LISTED RECORDS:
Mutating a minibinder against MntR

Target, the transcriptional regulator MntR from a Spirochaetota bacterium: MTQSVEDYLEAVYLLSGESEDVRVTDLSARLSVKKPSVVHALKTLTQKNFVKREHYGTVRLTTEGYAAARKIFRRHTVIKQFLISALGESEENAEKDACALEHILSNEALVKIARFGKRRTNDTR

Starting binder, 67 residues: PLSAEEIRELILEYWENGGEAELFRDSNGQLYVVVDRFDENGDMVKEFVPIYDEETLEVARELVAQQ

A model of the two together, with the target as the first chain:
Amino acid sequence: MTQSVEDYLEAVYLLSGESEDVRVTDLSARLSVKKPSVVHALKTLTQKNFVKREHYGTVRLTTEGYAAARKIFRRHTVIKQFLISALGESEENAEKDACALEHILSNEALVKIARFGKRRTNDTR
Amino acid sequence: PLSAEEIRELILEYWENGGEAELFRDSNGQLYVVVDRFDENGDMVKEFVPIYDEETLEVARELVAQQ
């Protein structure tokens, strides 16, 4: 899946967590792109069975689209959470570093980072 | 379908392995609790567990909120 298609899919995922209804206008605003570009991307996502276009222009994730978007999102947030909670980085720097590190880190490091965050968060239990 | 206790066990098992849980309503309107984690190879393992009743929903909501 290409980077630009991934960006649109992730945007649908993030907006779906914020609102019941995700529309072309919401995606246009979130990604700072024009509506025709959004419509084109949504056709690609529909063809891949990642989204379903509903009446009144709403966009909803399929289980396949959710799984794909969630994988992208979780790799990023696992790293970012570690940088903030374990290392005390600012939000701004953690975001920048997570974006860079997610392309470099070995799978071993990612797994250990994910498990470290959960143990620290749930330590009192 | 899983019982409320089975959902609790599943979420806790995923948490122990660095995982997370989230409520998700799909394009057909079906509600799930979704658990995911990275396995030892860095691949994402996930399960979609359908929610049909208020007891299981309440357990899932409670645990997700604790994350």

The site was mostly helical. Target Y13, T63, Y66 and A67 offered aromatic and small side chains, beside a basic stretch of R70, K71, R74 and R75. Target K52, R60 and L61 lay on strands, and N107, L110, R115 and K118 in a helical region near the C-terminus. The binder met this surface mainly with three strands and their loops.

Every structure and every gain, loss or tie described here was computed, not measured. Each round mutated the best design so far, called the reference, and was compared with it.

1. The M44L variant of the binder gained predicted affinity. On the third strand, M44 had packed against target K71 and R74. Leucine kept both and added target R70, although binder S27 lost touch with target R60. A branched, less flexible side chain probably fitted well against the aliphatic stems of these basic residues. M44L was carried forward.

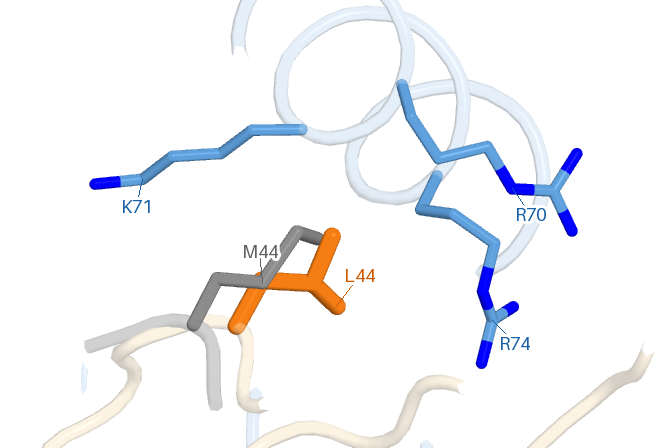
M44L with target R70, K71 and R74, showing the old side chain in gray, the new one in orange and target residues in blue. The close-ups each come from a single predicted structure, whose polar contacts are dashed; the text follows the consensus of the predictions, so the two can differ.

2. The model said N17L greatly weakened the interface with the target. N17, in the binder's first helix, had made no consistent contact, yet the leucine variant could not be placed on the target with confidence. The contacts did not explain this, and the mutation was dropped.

ASSIGNMENT: Apart from the images, please copy every line of the data exactly as written.

RESPONSE BELOW:
Mutating a minibinder against MntR

Target, the transcriptional regulator MntR from a Spirochaetota bacterium: MTQSVEDYLEAVYLLSGESEDVRVTDLSARLSVKKPSVVHALKTLTQKNFVKREHYGTVRLTTEGYAAARKIFRRHTVIKQFLISALGESEENAEKDACALEHILSNEALVKIARFGKRRTNDTR

Starting binder, 67 residues: PLSAEEIRELILEYWENGGEAELFRDSNGQLYVVVDRFDENGDMVKEFVPIYDEETLEVARELVAQQ

A model of the two together, with the target as the first chain:
Amino acid sequence: MTQSVEDYLEAVYLLSGESEDVRVTDLSARLSVKKPSVVHALKTLTQKNFVKREHYGTVRLTTEGYAAARKIFRRHTVIKQFLISALGESEENAEKDACALEHILSNEALVKIARFGKRRTNDTR
Amino acid sequence: PLSAEEIRELILEYWENGGEAELFRDSNGQLYVVVDRFDENGDMVKEFVPIYDEETLEVARELVAQQ
């Protein structure tokens, strides 16, 4: 899946967590792109069975689209959470570093980072 | 379908392995609790567990909120 298609899919995922209804206008605003570009991307996502276009222009994730978007999102947030909670980085720097590190880190490091965050968060239990 | 206790066990098992849980309503309107984690190879393992009743929903909501 290409980077630009991934960006649109992730945007649908993030907006779906914020609102019941995700529309072309919401995606246009979130990604700072024009509506025709959004419509084109949504056709690609529909063809891949990642989204379903509903009446009144709403966009909803399929289980396949959710799984794909969630994988992208979780790799990023696992790293970012570690940088903030374990290392005390600012939000701004953690975001920048997570974006860079997610392309470099070995799978071993990612797994250990994910498990470290959960143990620290749930330590009192 | 899983019982409320089975959902609790599943979420806790995923948490122990660095995982997370989230409520998700799909394009057909079906509600799930979704658990995911990275396995030892860095691949994402996930399960979609359908929610049909208020007891299981309440357990899932409670645990997700604790994350």

The site was mostly helical. Target Y13, T63, Y66 and A67 offered aromatic and small side chains, beside a basic stretch of R70, K71, R74 and R75. Target K52, R60 and L61 lay on strands, and N107, L110, R115 and K118 in a helical region near the C-terminus. The binder met this surface mainly with three strands and their loops.

Every structure and every gain, loss or tie described here was computed, not measured. Each round mutated the best design so far, called the reference, and was compared with it.

1. The M44L variant of the binder gained predicted affinity. On the third strand, M44 had packed against target K71 and R74. Leucine kept both and added target R70, although binder S27 lost touch with target R60. A branched, less flexible side chain probably fitted well against the aliphatic stems of these basic residues. M44L was carried forward.

M44L with target R70, K71 and R74, showing the old side chain in gray, the new one in orange and target residues in blue. The close-ups each come from a single predicted structure, whose polar contacts are dashed; the text follows the consensus of the predictions, so the two can differ.

2. The model said N17L greatly weakened the interface with the target. N17, in the binder's first helix, had made no consistent contact, yet the leucine variant could not be placed on the target with confidence. The contacts did not explain this, and the mutation was dropped.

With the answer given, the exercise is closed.